Concrete action to take:
- Two opportunities for a summer book study
- Dear Church by Rev. Lenny Duncan- which many of us started in March but have not had our discussions about yet
- How To Be an Anti-Racist by Ibram X Kendi
- Give financial support to organizations combating racism – one local group is Austin Justice Coalition
- Show solidarity for and with people of color in your life – check on them, pray for them, create space for them to share the fullness of who they are where they don’t have to pretend to be something other than themselves, support their endeavors
- Consider the shows you watch, the books you read, the music you listen to – and add media created by people of color to those lists
- LISTEN – listen, listen, listen
- As Martin Luther King, Jr. said, “riot is the language of the unheard”

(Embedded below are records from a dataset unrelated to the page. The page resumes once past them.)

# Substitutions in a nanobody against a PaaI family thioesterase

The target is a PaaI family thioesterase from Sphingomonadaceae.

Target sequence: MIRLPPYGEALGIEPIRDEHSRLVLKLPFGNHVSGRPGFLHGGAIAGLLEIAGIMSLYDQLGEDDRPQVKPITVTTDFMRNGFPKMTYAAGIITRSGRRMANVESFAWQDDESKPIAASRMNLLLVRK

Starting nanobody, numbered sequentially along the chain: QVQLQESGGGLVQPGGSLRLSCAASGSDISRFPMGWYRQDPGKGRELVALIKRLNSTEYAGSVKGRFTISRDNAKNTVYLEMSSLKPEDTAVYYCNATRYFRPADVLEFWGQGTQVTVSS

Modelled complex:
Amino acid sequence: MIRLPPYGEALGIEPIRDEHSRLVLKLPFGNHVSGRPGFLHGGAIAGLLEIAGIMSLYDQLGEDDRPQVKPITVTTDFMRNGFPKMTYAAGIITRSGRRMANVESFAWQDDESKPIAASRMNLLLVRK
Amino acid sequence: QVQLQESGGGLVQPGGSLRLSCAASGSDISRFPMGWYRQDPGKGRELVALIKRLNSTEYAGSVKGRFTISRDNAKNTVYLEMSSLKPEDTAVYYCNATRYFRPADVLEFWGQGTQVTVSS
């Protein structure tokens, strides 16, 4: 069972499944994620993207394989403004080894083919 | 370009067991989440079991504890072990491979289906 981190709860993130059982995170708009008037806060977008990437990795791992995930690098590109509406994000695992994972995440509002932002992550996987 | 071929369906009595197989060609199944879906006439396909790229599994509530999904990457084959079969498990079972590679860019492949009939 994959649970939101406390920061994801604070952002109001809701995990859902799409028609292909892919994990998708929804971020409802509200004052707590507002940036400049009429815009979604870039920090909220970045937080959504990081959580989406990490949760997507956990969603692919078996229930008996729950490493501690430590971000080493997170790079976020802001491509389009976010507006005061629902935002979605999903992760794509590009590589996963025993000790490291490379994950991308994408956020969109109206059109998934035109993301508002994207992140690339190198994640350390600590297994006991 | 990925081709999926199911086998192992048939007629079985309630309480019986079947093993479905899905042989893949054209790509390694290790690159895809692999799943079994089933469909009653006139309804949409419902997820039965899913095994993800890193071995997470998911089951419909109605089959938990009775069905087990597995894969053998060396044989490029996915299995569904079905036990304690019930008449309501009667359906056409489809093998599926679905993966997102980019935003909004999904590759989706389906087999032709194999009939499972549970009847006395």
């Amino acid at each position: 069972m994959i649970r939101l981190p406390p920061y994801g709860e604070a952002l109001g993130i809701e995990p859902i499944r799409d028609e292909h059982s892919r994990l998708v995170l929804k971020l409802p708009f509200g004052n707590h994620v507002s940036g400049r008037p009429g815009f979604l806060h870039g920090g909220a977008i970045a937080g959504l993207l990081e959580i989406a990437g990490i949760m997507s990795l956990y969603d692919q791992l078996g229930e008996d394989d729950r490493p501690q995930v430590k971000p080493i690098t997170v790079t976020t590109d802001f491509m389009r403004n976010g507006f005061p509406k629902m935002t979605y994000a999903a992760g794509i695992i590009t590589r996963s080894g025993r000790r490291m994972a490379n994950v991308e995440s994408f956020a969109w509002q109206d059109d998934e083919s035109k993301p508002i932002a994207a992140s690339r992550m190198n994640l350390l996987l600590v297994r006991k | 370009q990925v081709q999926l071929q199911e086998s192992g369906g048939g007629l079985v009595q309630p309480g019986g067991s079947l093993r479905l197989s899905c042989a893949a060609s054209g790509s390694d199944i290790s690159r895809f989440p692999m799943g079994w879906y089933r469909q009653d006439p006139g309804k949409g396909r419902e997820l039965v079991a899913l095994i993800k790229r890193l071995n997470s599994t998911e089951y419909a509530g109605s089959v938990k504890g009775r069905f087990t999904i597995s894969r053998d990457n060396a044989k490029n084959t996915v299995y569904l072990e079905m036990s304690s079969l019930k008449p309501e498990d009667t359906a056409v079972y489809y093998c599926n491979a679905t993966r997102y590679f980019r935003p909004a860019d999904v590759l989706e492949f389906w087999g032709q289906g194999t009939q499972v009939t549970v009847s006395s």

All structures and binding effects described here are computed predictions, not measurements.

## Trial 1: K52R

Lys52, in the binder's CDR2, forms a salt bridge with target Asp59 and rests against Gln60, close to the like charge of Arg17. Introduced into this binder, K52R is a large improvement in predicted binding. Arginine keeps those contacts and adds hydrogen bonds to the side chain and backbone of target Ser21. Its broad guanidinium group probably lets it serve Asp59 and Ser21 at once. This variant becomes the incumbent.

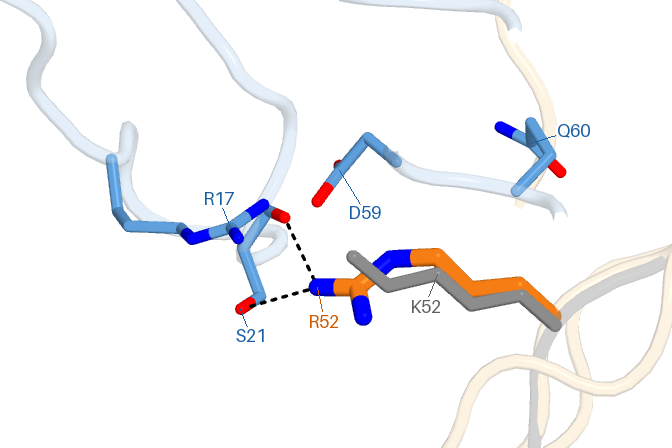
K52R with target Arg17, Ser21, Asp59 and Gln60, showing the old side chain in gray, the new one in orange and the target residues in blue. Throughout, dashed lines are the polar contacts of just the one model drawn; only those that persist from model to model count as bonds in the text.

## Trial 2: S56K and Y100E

- What have we, what have our government leaders, what has the church not heard
- Listen.
- As Martin Luther King, Jr. said, “riot is the language of the unheard”
Feel the breath of life come into your lungs from Christ himself.
See by the light of the flames of the Holy Spirit alight within and upon you.
Let the spirit of the living God fall fresh on you this day and may it move you to act however you can for the sake of the kingdom of God, for the life of the world to eternity – and right now.
Amen.
May the fires of the Holy Spirit burn away the sin in our hearts, may they refine our lives that we live more like Christ and love our neighbors. As on Pentecost 2000 years ago, let our hearts be set ablaze with love and our lungs filled with life that we are born anew to live differently in God’s way of life and love and shalom. Amen.